Mit Beschluss vom 28.03.2024 – 1 UF 160/23 – hat das Oberlandesgericht (OLG) Frankfurt am Main in einem Fall, in dem eine Ehefrau, 

  • die mit ihrem Ehemann sowie den gemeinsamen drei noch minderjährigen Kinder in einem Haus wohnte, 

die Scheidung beantragt hatte und von beiden Eheleuten,

  • um den späteren Zugewinnanspruch verlässlich zu berechnen, 

wechselseitige Anträge auf Auskunft über das Vermögen des anderen zum 

  • Zeitpunkt der Trennung nach § 1379 Bürgerliches Gesetzbuch (BGB)
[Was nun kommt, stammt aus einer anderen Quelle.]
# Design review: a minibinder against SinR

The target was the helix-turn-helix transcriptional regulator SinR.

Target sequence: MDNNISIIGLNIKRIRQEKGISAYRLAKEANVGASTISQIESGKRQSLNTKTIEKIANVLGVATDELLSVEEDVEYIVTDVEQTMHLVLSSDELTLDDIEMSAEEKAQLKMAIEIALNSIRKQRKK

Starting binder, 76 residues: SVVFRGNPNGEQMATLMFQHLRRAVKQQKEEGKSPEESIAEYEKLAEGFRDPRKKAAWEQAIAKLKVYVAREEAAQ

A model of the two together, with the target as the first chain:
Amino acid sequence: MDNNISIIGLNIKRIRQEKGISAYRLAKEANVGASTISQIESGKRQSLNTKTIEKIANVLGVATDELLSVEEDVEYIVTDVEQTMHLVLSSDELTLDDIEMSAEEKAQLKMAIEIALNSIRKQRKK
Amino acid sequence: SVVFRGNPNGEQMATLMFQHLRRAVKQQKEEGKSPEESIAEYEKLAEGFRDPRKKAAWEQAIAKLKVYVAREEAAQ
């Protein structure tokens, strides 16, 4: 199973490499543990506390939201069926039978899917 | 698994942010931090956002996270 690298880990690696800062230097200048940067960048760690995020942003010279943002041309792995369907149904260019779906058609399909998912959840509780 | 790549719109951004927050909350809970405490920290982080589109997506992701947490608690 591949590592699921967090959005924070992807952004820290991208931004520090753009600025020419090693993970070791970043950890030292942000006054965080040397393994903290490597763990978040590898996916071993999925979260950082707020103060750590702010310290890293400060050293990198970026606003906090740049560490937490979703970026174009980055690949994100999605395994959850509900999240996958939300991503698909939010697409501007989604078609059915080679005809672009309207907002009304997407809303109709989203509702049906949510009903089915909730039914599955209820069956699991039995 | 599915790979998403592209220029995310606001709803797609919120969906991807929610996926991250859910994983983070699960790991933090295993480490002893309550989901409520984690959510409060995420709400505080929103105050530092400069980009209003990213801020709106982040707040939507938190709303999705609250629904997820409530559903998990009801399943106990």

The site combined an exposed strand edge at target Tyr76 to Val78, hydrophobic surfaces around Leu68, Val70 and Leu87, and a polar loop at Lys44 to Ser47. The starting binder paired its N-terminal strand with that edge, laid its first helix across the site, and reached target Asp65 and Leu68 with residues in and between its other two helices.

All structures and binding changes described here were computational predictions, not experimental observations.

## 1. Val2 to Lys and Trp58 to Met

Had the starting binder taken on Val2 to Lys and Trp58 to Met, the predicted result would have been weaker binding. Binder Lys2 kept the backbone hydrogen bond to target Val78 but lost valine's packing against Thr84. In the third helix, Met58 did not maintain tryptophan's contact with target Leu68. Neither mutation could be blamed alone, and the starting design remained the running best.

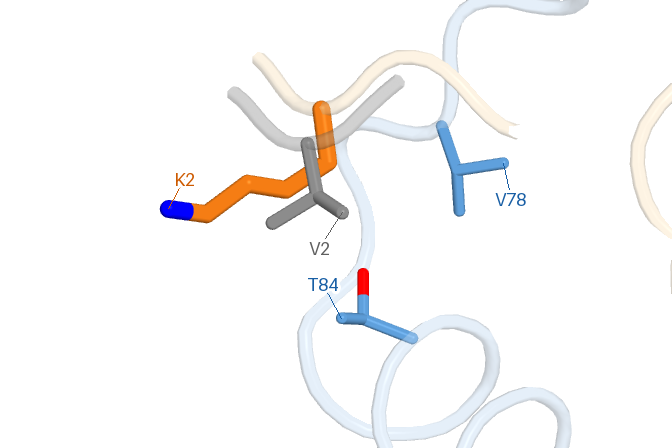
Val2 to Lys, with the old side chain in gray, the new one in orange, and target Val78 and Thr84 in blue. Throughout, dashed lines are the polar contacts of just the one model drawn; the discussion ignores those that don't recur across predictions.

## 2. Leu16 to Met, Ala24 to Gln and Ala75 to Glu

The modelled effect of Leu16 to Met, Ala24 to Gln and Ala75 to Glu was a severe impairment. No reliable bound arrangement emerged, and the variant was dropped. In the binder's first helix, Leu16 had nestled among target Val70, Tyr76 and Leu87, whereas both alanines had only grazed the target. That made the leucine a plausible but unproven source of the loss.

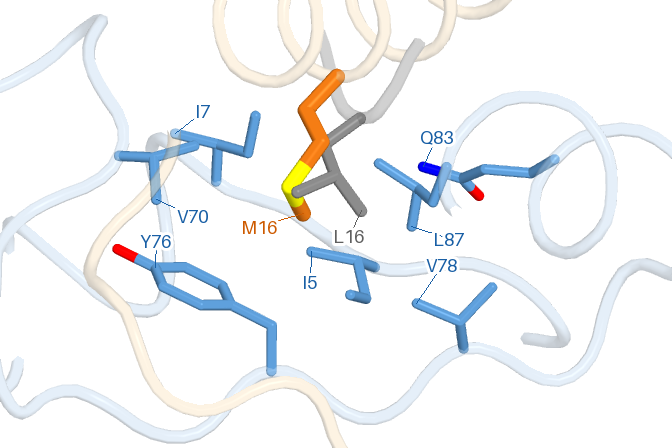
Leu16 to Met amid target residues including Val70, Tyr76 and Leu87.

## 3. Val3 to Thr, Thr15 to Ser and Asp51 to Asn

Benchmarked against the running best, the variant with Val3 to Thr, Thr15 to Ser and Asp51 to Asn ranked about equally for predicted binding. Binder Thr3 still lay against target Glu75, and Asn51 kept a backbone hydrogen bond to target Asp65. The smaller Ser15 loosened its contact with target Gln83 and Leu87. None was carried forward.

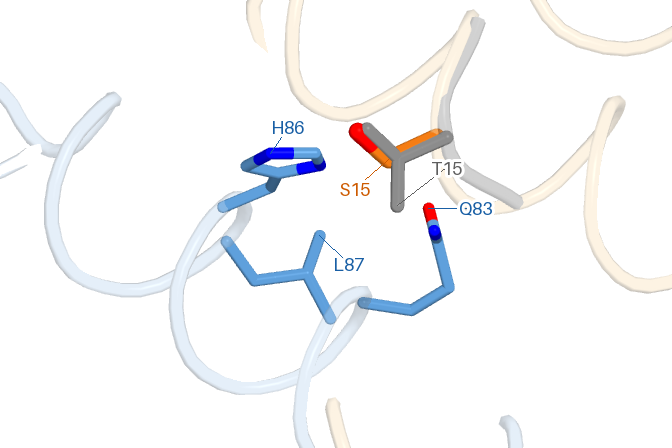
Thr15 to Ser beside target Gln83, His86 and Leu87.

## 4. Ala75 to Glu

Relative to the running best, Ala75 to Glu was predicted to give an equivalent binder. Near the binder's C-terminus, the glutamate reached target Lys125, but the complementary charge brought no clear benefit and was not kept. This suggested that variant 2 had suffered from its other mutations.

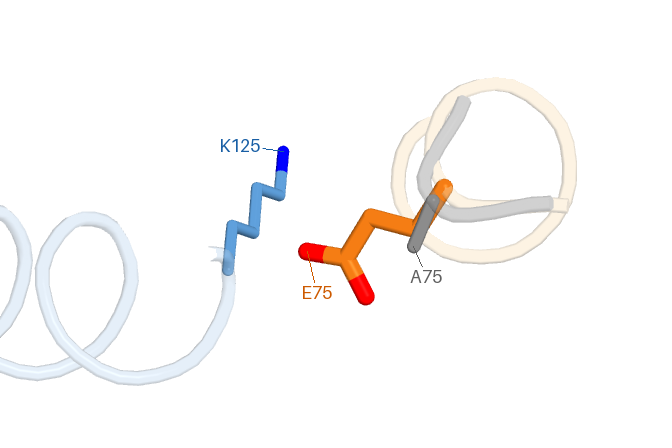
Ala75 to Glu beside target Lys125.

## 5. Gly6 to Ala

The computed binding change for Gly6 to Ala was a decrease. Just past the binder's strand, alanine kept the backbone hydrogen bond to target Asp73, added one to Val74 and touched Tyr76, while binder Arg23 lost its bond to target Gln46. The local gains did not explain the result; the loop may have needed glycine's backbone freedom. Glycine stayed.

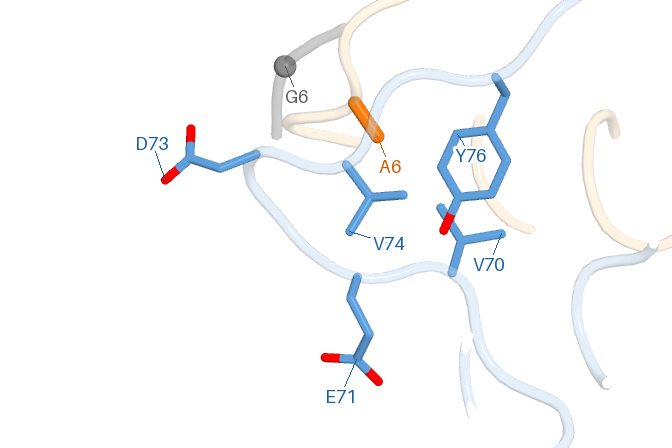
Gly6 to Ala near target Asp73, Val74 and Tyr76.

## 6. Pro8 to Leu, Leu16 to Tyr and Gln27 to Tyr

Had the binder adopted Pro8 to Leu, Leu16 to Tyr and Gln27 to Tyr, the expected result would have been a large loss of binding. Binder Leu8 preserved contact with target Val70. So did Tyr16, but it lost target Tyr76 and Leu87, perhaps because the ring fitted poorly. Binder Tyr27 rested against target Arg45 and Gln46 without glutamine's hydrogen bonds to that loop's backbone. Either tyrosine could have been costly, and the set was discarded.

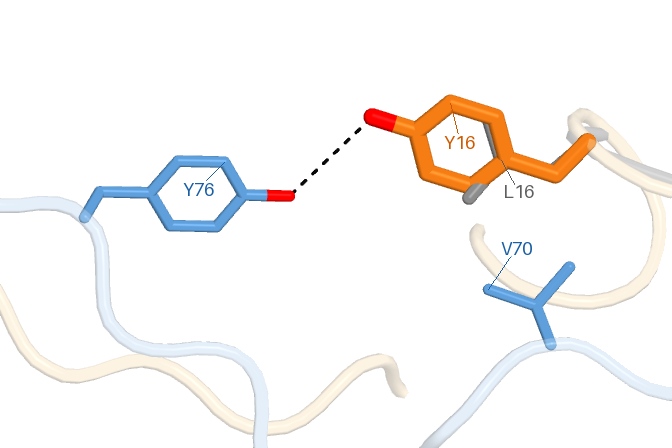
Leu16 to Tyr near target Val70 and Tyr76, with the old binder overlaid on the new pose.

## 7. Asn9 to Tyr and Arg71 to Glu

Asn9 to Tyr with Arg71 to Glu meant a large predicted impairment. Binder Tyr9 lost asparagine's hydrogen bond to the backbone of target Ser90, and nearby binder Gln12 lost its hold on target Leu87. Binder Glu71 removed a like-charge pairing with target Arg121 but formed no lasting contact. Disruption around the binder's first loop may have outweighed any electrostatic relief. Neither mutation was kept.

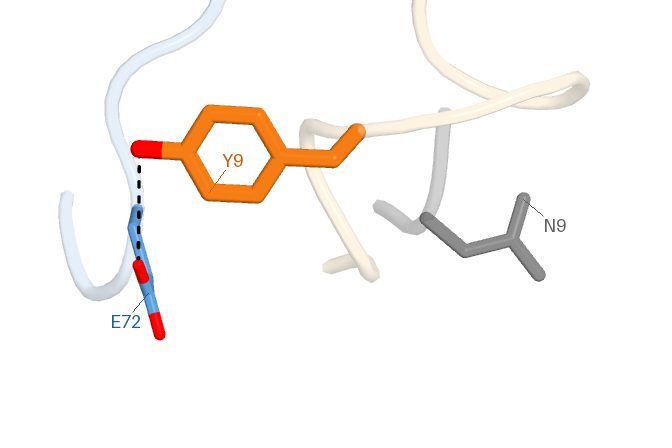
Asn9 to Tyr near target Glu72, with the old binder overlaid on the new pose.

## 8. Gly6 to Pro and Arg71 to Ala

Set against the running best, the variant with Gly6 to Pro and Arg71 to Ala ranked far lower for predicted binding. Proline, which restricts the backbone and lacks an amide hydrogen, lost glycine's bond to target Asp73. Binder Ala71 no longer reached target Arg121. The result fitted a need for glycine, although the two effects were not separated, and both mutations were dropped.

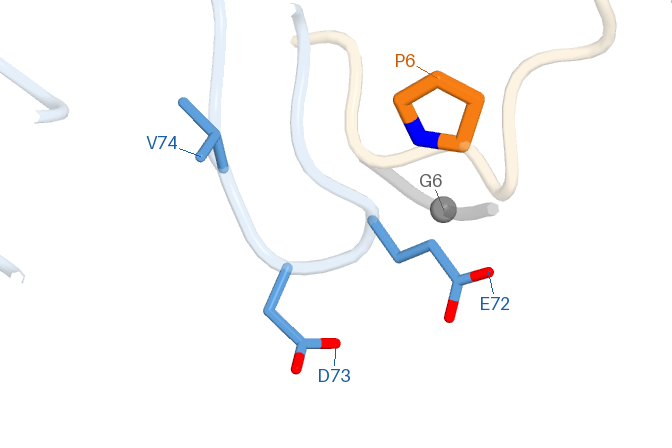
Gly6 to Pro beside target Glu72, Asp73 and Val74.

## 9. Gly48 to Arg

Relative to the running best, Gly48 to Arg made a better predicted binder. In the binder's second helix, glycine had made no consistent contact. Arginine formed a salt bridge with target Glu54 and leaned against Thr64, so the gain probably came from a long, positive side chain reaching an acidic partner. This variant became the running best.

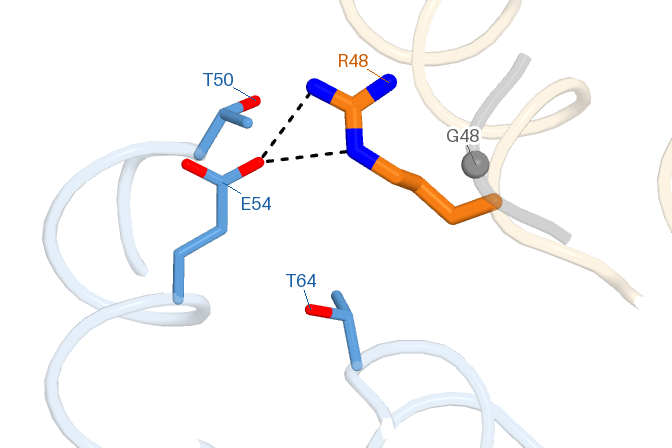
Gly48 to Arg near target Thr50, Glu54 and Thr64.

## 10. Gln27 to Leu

gestellt worden war, darauf hingewiesen, dass die Annahme der 

  • Trennung von Eheleuten 

ein der 

  • räumlichen Situation entsprechendes Höchstmaß der Trennung 

erfordert, dass verbleibende Gemeinsamkeiten in Form 

  • gemeinsamer Mahlzeiten oder 
  • der Vornahme von Erledigungen und Einkäufen für den anderen 

dann der Trennung nicht entgegen stehen, wenn sie sich als 

  • unwesentlich

darstellen und dies auch für einen 

  • freundschaftlichen, anständigen und vernünftigen 

Umgang der Ehegatten 

  • miteinander

gilt, insbesondere, wenn 

  • gemeinsame Kinder 

im Haushalt leben. 

Vom Familiengericht ist danach die Trennung 

  • für den Zeitpunkt 

festzustellen, zu welchem 

  • (objektiv) zwischen den Eheleuten keine häusliche Gemeinschaft mehr besteht sowie 
  • (subjektiv) zumindest ein Ehegatte diese Gemeinschaft ablehnt und auch nicht mehr herstellen will, 

wobei es nicht erforderlich ist, dass ein Ehegatte 

  • aus der ehelichen Wohnung 

auszieht, es vielmehr ausreicht, wenn die Ehegatten 

  • innerhalb der ehelichen Wohnung getrennt 

leben, wozu es wiederum

  • keiner „vollkommenen Trennung“ 

bedarf.

Erforderlich für ein 

  • Getrenntleben innerhalb der ehelichen Wohnung 

ist demzufolge nur ein 

  • „der räumlichen Situation entsprechendes Höchstmaß der Trennung“, 

wozu das 

  • nach außen erkennbare getrennte Wohnen und Schlafen

gehört sowie, dass die Eheleute 

  • keinen gemeinsamen Haushalt mehr führen 

und 

  • keine wesentlichen persönlichen Beziehungen mehr bestehen.

Vereinzelt bleibende Versorgungsleistungen bzw. Handreichungen der Ehegatten füreinander ohne

  • besondere Intensität oder 
  • Regelmäßigkeit

stehen dabei, sofern sie sich in der Gesamtbetrachtung 

  • als unwesentlich 

für das eheliche Zusammenleben darstellen, der Annahme der Trennung ebenso wenig entgegen, wie ein 

  • „freundschaftlicher, anständiger und vernünftiger Umgang der Ehegatten miteinander“, 

insbesondere dann, wenn 

  • gemeinsame Kinder im Haushalt leben, 

weil die Ehegatten auch nach einer Trennung über die Elternschaft 

  • miteinander verbunden bleiben und 
  • zum Wohl ihrer Kinder zum Wohlverhalten verpflichtet sind.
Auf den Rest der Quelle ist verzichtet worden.